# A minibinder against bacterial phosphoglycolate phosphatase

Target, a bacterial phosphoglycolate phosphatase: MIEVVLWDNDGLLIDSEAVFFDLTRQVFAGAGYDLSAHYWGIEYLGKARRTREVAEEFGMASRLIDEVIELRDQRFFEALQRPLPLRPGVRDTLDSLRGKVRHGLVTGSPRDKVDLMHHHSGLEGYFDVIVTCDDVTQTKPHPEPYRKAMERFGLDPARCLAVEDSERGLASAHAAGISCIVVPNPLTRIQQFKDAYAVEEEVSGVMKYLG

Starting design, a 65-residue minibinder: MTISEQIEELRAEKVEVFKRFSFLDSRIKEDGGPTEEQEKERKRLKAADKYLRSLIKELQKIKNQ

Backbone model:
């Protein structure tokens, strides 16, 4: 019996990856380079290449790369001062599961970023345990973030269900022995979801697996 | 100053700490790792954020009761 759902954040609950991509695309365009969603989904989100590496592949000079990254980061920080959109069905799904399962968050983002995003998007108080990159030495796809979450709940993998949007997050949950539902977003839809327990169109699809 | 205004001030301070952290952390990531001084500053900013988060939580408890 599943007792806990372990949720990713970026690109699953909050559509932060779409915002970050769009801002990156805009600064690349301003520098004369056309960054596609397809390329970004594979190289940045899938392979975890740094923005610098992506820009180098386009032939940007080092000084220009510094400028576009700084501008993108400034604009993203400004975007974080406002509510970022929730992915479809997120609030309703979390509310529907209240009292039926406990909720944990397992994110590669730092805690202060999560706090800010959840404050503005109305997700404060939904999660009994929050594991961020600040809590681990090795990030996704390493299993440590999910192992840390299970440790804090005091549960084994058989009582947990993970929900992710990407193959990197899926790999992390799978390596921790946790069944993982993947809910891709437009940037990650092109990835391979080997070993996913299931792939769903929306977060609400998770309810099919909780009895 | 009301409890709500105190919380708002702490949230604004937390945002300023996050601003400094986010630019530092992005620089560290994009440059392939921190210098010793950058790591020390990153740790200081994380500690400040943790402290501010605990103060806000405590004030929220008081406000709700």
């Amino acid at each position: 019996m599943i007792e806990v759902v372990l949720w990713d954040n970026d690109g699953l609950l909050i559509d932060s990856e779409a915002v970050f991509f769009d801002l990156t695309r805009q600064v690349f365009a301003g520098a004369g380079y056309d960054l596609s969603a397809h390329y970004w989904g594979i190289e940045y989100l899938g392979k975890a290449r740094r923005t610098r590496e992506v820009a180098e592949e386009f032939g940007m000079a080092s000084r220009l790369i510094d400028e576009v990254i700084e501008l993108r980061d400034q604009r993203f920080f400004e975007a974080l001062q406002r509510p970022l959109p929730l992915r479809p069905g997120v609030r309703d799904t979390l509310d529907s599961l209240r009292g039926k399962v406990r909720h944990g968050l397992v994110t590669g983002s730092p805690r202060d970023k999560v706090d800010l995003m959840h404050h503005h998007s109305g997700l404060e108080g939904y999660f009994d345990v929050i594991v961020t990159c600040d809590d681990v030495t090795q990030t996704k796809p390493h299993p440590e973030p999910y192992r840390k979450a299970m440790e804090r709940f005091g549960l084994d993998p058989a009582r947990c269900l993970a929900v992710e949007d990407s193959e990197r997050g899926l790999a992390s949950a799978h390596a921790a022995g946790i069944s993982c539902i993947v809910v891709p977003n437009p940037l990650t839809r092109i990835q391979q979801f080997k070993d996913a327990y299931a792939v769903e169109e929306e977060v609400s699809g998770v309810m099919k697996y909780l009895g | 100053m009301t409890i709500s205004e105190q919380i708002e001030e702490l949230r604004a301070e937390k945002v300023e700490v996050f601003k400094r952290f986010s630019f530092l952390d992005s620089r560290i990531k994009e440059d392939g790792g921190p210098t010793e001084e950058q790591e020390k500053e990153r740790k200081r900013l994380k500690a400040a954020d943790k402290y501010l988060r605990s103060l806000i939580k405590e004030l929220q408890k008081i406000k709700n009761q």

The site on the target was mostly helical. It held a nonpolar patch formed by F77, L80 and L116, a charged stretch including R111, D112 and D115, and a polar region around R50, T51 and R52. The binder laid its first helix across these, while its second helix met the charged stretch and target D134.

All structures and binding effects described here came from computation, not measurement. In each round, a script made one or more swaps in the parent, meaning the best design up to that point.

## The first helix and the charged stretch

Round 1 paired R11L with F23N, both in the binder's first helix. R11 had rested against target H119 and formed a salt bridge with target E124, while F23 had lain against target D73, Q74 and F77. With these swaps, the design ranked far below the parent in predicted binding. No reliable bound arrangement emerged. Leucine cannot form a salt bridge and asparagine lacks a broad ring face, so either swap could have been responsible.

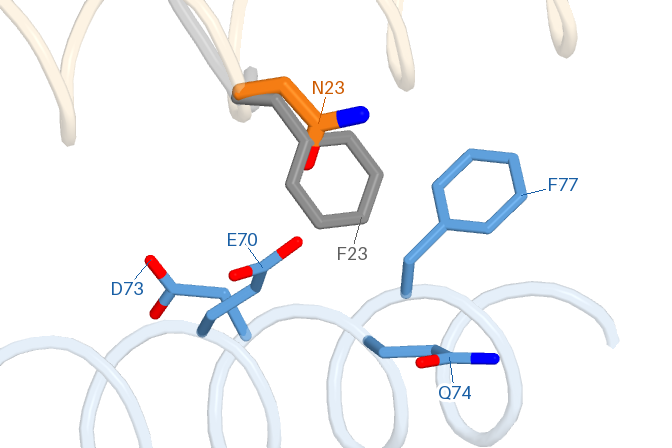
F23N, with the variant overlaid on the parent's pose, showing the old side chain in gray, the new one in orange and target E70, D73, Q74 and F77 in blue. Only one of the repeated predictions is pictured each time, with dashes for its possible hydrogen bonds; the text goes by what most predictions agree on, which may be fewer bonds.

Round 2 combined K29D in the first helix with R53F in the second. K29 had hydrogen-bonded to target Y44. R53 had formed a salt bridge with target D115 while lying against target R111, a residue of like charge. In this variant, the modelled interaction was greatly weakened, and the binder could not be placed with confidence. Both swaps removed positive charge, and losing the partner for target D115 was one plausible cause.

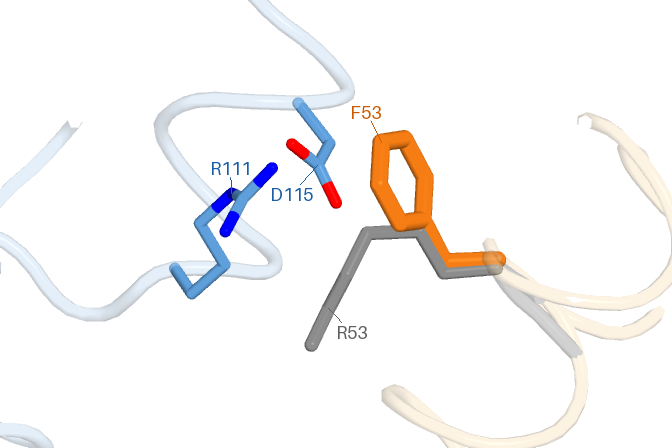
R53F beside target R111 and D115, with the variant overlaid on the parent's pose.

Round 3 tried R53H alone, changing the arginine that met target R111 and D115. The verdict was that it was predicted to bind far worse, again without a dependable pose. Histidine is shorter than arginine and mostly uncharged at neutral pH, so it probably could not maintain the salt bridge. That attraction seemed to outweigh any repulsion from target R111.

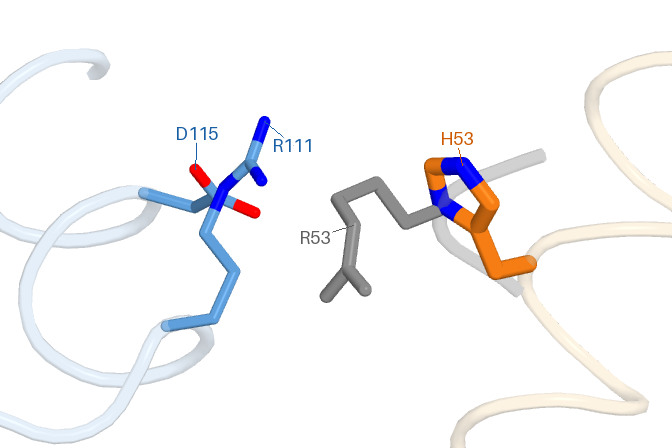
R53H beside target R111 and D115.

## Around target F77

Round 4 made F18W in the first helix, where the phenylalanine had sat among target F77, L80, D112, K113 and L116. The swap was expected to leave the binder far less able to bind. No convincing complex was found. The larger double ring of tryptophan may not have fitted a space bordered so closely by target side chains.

---

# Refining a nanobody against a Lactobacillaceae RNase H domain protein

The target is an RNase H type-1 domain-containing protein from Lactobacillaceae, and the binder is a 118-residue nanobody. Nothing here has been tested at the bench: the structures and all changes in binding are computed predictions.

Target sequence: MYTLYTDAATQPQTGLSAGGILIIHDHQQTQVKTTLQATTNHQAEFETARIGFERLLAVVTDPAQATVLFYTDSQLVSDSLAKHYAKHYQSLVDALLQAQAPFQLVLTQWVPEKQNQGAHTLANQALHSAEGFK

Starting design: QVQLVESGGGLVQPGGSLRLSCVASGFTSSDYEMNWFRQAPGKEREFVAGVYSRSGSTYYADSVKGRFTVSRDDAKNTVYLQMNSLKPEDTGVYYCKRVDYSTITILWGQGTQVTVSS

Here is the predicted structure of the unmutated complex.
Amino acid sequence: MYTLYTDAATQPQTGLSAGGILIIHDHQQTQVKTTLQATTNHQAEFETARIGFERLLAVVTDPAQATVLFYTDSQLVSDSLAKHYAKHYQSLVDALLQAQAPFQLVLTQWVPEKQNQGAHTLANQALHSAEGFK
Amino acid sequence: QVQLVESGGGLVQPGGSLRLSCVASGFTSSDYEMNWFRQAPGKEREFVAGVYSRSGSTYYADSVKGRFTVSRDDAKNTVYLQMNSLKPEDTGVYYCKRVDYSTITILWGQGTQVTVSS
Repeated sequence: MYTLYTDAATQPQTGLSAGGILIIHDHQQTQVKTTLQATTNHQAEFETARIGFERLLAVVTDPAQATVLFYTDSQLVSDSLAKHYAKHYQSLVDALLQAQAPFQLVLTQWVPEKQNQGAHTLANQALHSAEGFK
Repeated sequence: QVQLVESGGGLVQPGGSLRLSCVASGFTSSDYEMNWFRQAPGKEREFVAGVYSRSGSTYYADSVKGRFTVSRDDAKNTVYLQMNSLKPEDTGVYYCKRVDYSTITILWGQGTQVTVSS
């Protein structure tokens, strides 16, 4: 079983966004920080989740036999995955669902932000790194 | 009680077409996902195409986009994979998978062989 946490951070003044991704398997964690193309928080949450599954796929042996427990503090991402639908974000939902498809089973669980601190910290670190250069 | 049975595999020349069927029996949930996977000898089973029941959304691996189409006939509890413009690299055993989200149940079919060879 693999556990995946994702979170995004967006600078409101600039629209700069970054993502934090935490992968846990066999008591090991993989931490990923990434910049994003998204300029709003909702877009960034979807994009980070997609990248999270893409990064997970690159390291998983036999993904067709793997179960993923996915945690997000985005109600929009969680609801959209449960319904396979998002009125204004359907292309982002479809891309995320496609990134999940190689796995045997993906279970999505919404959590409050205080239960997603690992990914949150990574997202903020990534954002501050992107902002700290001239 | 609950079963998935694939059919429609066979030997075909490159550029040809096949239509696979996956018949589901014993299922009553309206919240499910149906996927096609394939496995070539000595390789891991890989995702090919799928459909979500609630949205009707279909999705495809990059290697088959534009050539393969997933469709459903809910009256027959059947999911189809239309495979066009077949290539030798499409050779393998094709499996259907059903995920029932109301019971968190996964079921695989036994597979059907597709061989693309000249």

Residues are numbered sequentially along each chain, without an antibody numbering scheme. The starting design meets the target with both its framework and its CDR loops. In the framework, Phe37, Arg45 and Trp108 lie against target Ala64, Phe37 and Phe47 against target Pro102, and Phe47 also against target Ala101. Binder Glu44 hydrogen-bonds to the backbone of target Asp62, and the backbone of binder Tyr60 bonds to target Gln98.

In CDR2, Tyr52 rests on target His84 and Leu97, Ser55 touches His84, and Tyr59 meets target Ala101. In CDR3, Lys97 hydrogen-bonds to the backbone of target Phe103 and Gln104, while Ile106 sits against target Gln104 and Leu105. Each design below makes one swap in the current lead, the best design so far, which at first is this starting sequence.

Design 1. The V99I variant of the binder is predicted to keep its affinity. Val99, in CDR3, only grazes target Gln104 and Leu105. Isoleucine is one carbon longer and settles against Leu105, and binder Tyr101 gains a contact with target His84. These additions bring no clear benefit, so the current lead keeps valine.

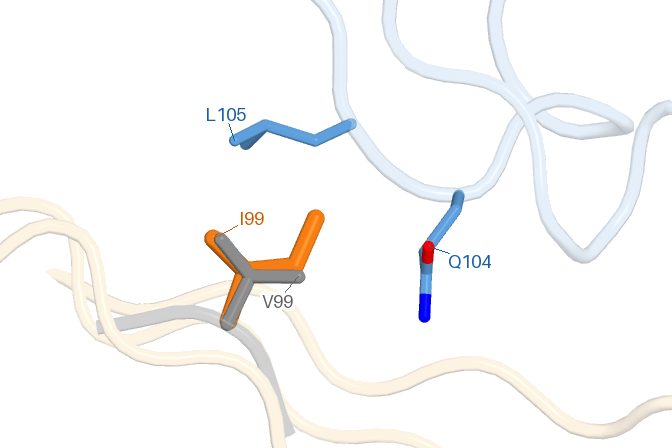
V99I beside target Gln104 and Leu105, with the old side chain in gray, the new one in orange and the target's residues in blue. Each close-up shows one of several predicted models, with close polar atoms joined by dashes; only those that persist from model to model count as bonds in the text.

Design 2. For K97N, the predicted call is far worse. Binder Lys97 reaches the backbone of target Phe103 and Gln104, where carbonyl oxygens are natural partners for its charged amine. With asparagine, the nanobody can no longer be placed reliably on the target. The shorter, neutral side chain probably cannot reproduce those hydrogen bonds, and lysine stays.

● **TASK REQUIREMENTS**
Print nothing except the lines above from the one containing "Design 1. The" down to the one containing "Design 2. For", both included, exactly as written and free of pictures.

● **RESULT**
Design 1. The V99I variant of the binder is predicted to keep its affinity. Val99, in CDR3, only grazes target Gln104 and Leu105. Isoleucine is one carbon longer and settles against Leu105, and binder Tyr101 gains a contact with target His84. These additions bring no clear benefit, so the current lead keeps valine.

V99I beside target Gln104 and Leu105, with the old side chain in gray, the new one in orange and the target's residues in blue. Each close-up shows one of several predicted models, with close polar atoms joined by dashes; only those that persist from model to model count as bonds in the text.

Design 2. For K97N, the predicted call is far worse. Binder Lys97 reaches the backbone of target Phe103 and Gln104, where carbonyl oxygens are natural partners for its charged amine. With asparagine, the nanobody can no longer be placed reliably on the target. The shorter, neutral side chain probably cannot reproduce those hydrogen bonds, and lysine stays.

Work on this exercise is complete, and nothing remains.